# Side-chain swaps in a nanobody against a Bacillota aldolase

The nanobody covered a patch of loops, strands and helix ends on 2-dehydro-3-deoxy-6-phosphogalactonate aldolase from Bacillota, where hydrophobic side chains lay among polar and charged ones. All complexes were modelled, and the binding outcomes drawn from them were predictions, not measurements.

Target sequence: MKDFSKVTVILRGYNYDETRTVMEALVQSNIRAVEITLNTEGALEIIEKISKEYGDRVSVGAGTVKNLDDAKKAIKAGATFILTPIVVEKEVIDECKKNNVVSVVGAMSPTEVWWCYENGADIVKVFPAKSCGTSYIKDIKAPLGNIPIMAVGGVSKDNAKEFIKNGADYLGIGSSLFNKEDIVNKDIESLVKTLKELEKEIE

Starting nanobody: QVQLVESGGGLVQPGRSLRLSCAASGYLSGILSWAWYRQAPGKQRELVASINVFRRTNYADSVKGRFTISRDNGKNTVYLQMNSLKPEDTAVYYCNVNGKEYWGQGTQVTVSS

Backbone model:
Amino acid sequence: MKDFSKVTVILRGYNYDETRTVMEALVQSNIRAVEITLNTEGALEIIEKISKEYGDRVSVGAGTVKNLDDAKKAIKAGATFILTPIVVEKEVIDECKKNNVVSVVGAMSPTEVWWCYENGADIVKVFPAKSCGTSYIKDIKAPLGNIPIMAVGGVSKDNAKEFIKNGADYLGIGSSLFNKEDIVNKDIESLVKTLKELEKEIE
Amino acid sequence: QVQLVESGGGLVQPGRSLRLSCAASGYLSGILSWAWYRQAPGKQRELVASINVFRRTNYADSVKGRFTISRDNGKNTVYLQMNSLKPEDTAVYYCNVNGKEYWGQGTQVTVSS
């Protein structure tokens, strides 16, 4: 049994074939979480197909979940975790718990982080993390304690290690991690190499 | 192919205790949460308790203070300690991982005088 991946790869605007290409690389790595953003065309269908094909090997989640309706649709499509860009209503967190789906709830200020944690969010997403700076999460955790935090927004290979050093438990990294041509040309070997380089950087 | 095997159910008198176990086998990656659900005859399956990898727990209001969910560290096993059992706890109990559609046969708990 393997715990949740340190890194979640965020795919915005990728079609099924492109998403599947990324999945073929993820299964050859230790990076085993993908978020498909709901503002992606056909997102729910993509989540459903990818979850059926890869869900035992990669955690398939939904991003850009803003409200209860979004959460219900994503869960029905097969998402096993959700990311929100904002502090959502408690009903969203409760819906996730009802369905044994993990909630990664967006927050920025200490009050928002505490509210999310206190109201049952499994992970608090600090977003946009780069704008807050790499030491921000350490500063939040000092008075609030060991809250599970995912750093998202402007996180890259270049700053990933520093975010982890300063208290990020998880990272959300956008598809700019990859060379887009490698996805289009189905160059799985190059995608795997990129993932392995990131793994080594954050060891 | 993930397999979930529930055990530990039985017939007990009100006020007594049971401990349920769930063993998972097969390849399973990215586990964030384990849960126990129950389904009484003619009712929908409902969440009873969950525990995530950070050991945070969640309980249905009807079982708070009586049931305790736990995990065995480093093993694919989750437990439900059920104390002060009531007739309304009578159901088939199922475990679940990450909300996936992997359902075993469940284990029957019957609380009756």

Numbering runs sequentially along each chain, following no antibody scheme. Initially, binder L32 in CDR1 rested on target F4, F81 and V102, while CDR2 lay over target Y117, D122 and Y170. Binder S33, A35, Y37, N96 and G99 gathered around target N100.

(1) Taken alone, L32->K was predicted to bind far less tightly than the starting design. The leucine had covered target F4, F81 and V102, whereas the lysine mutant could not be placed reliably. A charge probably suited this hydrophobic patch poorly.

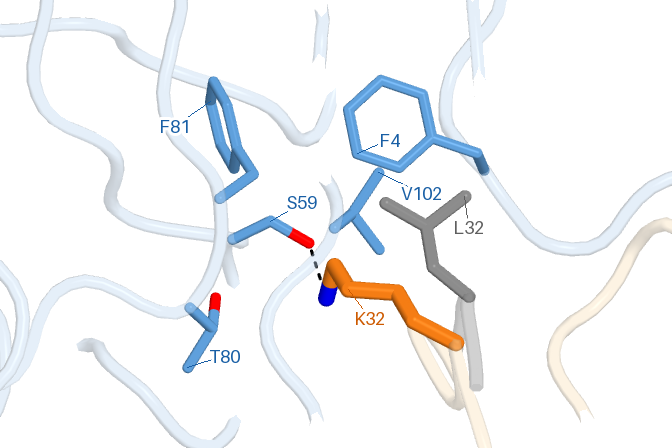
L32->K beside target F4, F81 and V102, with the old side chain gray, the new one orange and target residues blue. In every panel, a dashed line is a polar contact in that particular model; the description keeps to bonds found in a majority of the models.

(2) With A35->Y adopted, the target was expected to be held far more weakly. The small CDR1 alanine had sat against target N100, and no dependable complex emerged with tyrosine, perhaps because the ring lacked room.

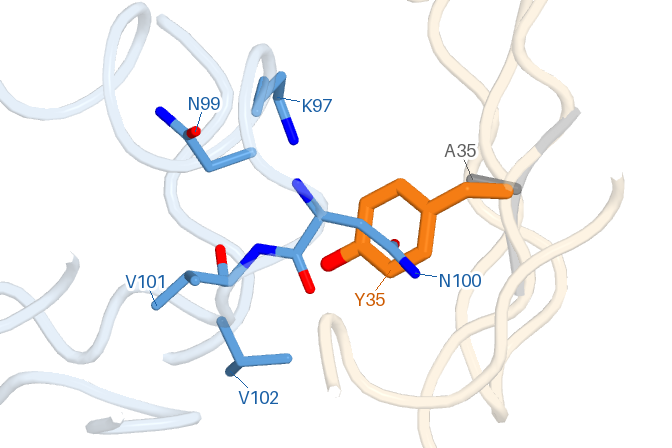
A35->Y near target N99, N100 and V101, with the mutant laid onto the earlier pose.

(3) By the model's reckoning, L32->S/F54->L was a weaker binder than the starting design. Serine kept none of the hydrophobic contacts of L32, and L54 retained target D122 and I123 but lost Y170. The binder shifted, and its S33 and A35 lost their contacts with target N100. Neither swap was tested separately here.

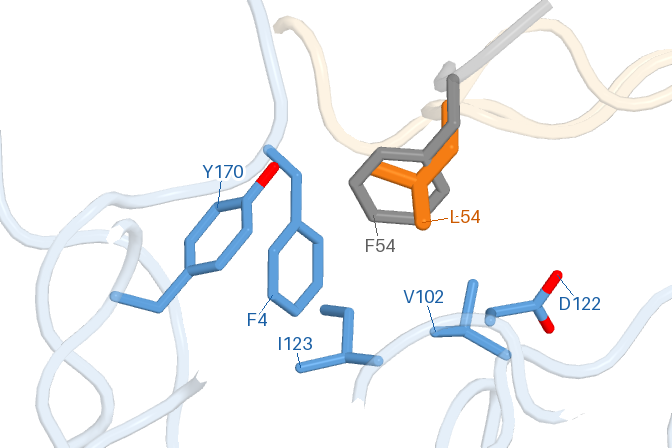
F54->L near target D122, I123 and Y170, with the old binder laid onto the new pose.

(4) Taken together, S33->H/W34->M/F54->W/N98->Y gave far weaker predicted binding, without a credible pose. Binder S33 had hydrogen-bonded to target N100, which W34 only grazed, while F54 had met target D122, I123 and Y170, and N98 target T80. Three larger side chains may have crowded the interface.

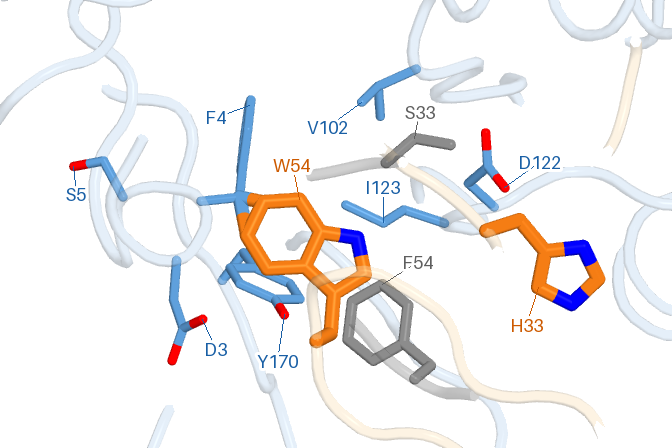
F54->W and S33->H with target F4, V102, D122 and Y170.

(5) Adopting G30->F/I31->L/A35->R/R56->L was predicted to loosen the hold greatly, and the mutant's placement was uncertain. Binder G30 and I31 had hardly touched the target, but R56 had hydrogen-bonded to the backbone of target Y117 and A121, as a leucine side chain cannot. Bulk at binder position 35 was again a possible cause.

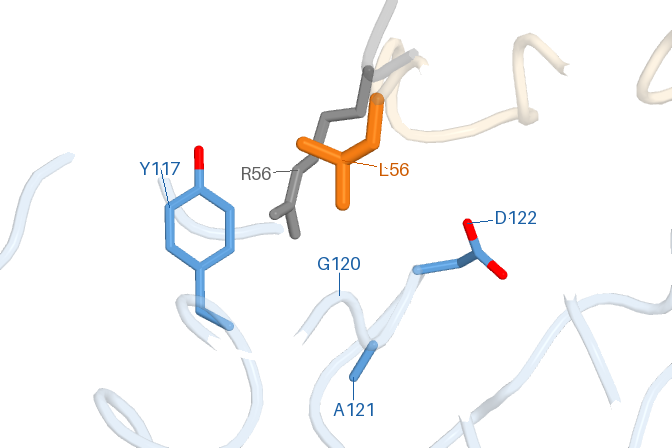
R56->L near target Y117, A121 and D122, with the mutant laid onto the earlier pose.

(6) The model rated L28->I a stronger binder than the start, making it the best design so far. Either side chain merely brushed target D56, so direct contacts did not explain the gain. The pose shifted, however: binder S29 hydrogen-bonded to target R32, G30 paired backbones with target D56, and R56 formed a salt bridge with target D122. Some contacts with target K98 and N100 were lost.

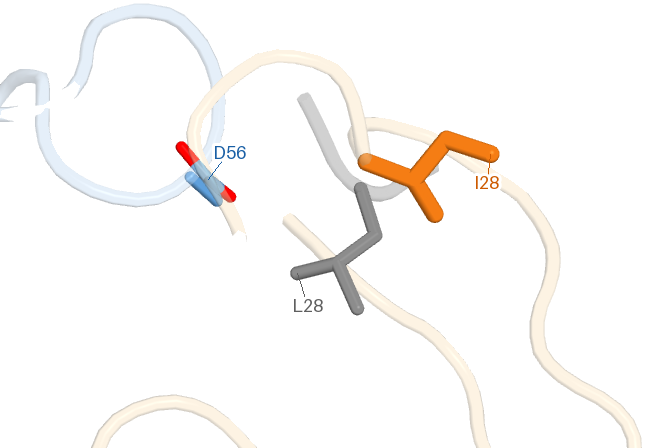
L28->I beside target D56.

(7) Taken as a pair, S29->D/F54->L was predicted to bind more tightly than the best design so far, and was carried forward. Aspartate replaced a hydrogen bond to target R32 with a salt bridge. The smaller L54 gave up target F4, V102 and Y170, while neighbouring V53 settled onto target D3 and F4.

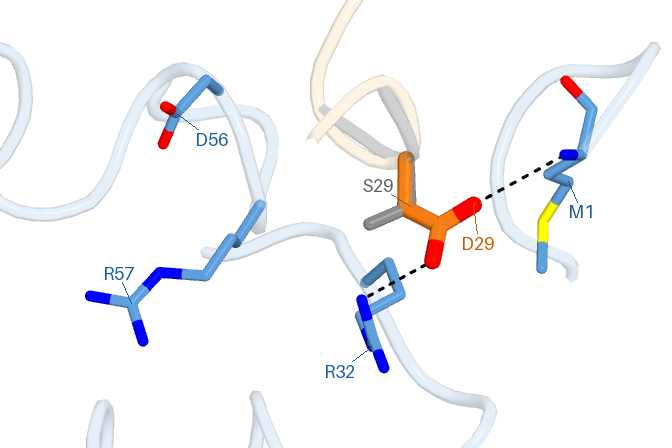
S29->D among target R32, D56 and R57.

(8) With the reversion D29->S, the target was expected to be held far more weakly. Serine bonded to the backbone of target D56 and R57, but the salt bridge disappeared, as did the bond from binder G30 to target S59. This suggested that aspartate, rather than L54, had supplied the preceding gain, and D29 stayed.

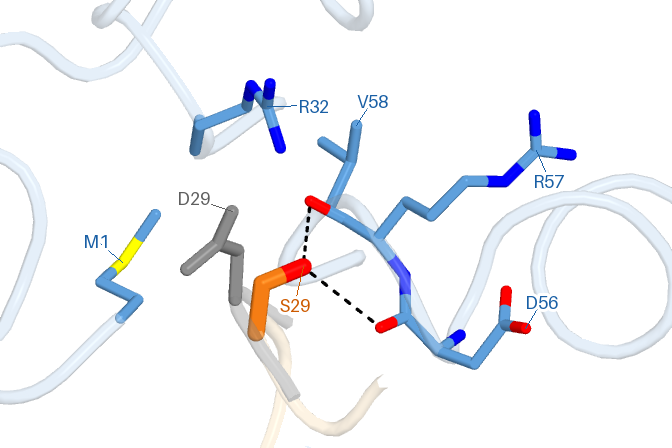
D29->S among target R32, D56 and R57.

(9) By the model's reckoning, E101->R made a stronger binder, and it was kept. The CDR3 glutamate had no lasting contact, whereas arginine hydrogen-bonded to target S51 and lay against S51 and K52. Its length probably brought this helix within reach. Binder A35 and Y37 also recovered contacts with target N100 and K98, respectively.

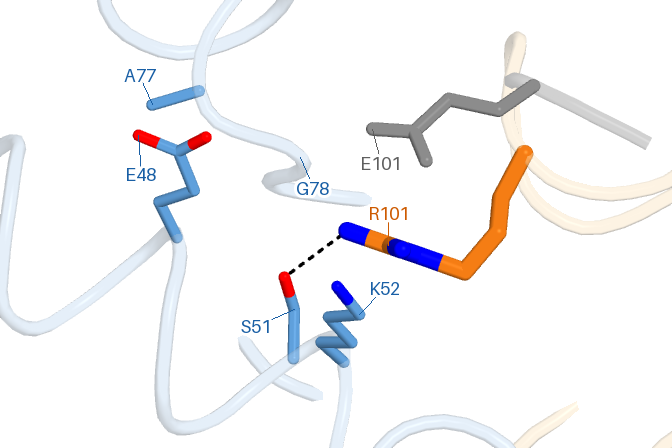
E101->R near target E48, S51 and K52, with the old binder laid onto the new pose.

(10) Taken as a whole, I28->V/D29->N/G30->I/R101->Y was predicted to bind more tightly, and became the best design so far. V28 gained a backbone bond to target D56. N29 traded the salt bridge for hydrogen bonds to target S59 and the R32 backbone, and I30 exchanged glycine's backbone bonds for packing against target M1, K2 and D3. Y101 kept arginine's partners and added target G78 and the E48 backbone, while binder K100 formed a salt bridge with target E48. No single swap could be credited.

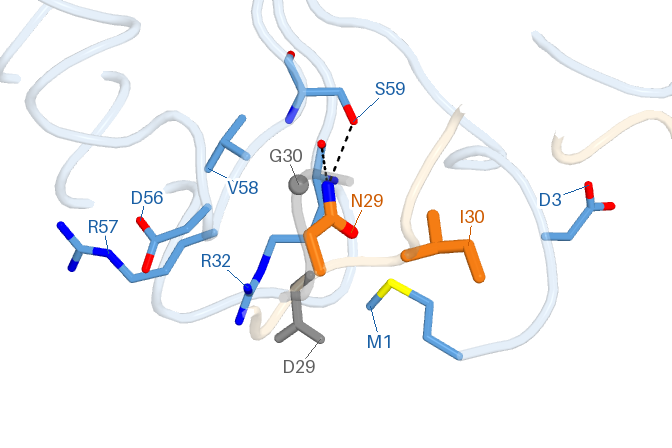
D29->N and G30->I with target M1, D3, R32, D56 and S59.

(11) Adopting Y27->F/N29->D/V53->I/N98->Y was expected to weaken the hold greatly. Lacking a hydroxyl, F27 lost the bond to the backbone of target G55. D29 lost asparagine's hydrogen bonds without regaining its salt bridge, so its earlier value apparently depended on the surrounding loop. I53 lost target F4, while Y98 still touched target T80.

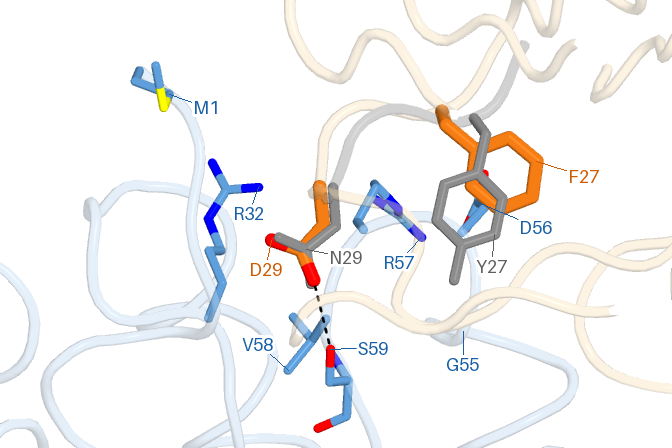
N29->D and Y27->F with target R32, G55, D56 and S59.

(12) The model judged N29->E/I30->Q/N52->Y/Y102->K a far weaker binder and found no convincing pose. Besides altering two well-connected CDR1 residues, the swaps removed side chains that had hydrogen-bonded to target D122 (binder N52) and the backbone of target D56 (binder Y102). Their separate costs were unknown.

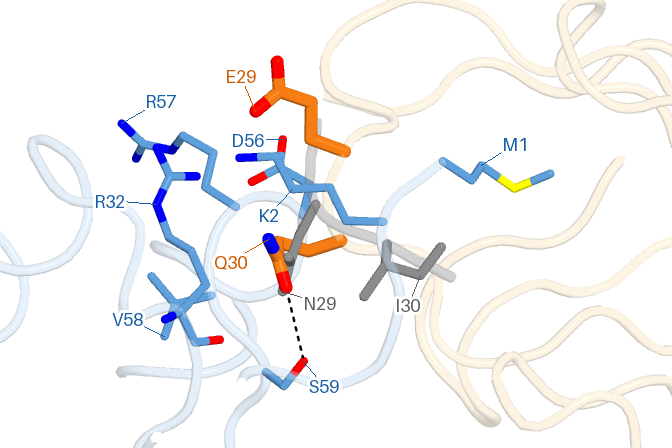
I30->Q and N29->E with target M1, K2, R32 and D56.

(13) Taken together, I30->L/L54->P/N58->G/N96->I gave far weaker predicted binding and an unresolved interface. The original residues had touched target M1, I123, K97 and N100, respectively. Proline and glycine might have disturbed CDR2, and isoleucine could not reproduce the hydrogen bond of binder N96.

• **Work order**:
In how many lines of the records does the word "Serine" occur? Reply with the number only.

• **Answer to the problem**:
2